AIM OF THE EXERCISE:
For the records that follow, please set down exactly the lines between the one holding "It leaves the" and the one holding "Binding becomes less", inclusive, and only those.

MATERIAL PROVIDED:
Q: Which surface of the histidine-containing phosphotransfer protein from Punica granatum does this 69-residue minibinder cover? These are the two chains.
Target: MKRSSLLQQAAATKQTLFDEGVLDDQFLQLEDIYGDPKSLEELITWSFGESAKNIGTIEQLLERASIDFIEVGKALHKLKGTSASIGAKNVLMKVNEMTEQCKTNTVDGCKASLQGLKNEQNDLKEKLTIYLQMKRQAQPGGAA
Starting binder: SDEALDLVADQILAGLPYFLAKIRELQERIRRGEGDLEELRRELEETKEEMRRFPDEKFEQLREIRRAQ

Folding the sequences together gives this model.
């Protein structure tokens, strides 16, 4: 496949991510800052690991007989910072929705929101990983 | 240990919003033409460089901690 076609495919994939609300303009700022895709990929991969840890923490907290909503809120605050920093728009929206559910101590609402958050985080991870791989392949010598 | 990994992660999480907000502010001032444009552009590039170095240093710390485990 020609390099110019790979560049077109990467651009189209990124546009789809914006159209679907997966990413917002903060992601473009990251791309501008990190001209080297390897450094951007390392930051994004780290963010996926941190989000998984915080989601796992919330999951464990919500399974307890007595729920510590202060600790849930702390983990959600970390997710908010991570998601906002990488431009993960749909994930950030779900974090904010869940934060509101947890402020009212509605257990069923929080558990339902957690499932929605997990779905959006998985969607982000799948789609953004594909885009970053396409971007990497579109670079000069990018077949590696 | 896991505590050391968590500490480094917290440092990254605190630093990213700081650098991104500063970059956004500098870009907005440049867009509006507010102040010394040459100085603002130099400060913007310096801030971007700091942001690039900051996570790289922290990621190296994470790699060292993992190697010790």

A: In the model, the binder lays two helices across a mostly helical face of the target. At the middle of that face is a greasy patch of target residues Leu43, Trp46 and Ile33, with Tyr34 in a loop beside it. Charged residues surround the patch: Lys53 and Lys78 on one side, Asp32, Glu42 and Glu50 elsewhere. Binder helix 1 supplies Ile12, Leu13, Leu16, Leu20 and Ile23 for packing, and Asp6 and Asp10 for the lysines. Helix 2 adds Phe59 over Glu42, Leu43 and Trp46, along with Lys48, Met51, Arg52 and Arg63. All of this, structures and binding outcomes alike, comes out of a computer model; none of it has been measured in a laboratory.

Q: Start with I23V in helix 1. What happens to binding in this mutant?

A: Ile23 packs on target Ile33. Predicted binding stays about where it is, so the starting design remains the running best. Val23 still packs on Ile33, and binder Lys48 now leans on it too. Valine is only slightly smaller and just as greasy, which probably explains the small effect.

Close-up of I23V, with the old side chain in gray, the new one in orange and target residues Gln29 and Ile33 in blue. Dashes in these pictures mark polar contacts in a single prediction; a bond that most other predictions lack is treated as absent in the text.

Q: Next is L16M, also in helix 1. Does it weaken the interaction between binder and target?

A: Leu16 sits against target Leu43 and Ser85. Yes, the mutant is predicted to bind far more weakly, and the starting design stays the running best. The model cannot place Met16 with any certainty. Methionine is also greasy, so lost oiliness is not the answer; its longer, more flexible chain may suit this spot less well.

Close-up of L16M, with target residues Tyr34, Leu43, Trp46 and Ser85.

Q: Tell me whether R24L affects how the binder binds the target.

* * *

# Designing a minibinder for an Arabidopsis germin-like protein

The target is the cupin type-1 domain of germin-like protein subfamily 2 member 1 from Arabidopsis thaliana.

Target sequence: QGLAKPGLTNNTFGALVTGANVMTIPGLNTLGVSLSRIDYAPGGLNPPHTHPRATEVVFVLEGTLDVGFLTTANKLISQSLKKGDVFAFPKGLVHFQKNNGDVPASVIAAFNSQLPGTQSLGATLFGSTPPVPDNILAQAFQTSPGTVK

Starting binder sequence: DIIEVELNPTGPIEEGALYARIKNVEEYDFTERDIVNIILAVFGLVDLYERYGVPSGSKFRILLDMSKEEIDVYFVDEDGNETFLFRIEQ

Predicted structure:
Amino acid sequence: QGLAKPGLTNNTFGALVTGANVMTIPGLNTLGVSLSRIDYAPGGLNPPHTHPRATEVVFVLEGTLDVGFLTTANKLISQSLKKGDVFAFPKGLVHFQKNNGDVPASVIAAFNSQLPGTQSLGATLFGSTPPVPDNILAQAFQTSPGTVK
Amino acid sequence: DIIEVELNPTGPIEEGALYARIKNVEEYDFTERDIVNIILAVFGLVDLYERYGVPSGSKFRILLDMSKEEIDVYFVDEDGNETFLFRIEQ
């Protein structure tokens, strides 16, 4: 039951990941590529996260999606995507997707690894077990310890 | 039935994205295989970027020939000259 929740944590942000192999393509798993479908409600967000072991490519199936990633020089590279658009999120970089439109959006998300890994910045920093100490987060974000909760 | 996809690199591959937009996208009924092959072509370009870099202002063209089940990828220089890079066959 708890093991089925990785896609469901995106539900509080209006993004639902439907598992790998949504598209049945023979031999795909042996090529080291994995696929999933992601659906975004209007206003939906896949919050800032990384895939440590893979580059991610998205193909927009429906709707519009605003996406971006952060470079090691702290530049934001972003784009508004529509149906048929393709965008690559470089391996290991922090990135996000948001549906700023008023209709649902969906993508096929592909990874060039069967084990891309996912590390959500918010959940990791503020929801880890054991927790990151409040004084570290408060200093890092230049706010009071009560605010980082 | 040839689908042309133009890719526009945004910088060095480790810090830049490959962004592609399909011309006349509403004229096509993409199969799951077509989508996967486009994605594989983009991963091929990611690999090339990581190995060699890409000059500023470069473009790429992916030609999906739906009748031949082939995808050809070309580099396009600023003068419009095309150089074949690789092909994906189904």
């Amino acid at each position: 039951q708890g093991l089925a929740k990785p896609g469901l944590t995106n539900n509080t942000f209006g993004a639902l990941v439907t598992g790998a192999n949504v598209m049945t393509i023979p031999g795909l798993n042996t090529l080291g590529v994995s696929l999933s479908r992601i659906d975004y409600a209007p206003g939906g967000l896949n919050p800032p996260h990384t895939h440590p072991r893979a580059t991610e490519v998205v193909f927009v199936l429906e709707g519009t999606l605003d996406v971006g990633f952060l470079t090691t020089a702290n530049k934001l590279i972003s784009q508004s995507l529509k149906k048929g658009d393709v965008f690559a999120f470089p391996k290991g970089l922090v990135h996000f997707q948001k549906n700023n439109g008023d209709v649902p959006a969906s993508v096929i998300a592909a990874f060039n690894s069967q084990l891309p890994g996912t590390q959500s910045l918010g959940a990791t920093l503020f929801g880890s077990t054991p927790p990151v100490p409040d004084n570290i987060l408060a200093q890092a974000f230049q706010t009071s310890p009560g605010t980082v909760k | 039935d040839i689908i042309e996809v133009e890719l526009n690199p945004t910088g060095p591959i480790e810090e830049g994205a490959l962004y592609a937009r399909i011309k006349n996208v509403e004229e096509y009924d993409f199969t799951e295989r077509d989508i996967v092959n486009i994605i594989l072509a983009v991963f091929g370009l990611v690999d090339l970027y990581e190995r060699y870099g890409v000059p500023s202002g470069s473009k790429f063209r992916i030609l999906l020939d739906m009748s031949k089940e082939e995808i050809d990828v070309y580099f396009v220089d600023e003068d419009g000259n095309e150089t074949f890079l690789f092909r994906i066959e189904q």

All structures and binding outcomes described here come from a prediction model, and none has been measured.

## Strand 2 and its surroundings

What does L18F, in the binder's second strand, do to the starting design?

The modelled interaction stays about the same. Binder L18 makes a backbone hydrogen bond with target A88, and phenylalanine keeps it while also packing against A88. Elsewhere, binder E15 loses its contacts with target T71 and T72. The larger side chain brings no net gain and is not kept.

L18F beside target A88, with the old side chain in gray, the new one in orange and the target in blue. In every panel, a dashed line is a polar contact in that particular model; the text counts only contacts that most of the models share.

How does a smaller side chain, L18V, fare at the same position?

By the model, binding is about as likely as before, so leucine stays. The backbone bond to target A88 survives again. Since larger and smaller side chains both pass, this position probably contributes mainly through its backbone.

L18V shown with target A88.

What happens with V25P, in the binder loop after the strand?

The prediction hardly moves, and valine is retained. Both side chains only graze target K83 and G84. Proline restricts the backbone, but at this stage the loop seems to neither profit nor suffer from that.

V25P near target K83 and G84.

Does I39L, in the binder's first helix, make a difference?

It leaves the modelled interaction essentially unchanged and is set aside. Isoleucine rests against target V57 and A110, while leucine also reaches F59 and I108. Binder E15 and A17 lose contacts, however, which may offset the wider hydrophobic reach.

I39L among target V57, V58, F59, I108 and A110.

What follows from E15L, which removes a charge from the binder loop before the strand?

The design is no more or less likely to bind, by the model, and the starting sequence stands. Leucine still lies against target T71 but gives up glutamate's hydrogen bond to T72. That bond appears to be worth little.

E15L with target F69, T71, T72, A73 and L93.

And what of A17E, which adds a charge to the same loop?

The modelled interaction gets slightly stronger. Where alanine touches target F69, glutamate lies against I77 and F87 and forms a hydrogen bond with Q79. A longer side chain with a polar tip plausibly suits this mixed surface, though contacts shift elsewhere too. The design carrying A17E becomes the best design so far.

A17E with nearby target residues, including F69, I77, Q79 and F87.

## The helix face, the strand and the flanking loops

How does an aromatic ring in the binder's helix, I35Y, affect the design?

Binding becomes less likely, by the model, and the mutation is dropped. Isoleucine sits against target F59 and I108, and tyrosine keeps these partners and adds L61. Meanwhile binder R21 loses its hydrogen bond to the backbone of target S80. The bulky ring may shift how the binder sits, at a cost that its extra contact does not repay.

TASK OUTPUT:
It leaves the modelled interaction essentially unchanged and is set aside. Isoleucine rests against target V57 and A110, while leucine also reaches F59 and I108. Binder E15 and A17 lose contacts, however, which may offset the wider hydrophobic reach.

I39L among target V57, V58, F59, I108 and A110.

What follows from E15L, which removes a charge from the binder loop before the strand?

The design is no more or less likely to bind, by the model, and the starting sequence stands. Leucine still lies against target T71 but gives up glutamate's hydrogen bond to T72. That bond appears to be worth little.

E15L with target F69, T71, T72, A73 and L93.

And what of A17E, which adds a charge to the same loop?

The modelled interaction gets slightly stronger. Where alanine touches target F69, glutamate lies against I77 and F87 and forms a hydrogen bond with Q79. A longer side chain with a polar tip plausibly suits this mixed surface, though contacts shift elsewhere too. The design carrying A17E becomes the best design so far.

A17E with nearby target residues, including F69, I77, Q79 and F87.

## The helix face, the strand and the flanking loops

How does an aromatic ring in the binder's helix, I35Y, affect the design?

Binding becomes less likely, by the model, and the mutation is dropped. Isoleucine sits against target F59 and I108, and tyrosine keeps these partners and adds L61. Meanwhile binder R21 loses its hydrogen bond to the backbone of target S80. The bulky ring may shift how the binder sits, at a cost that its extra contact does not repay.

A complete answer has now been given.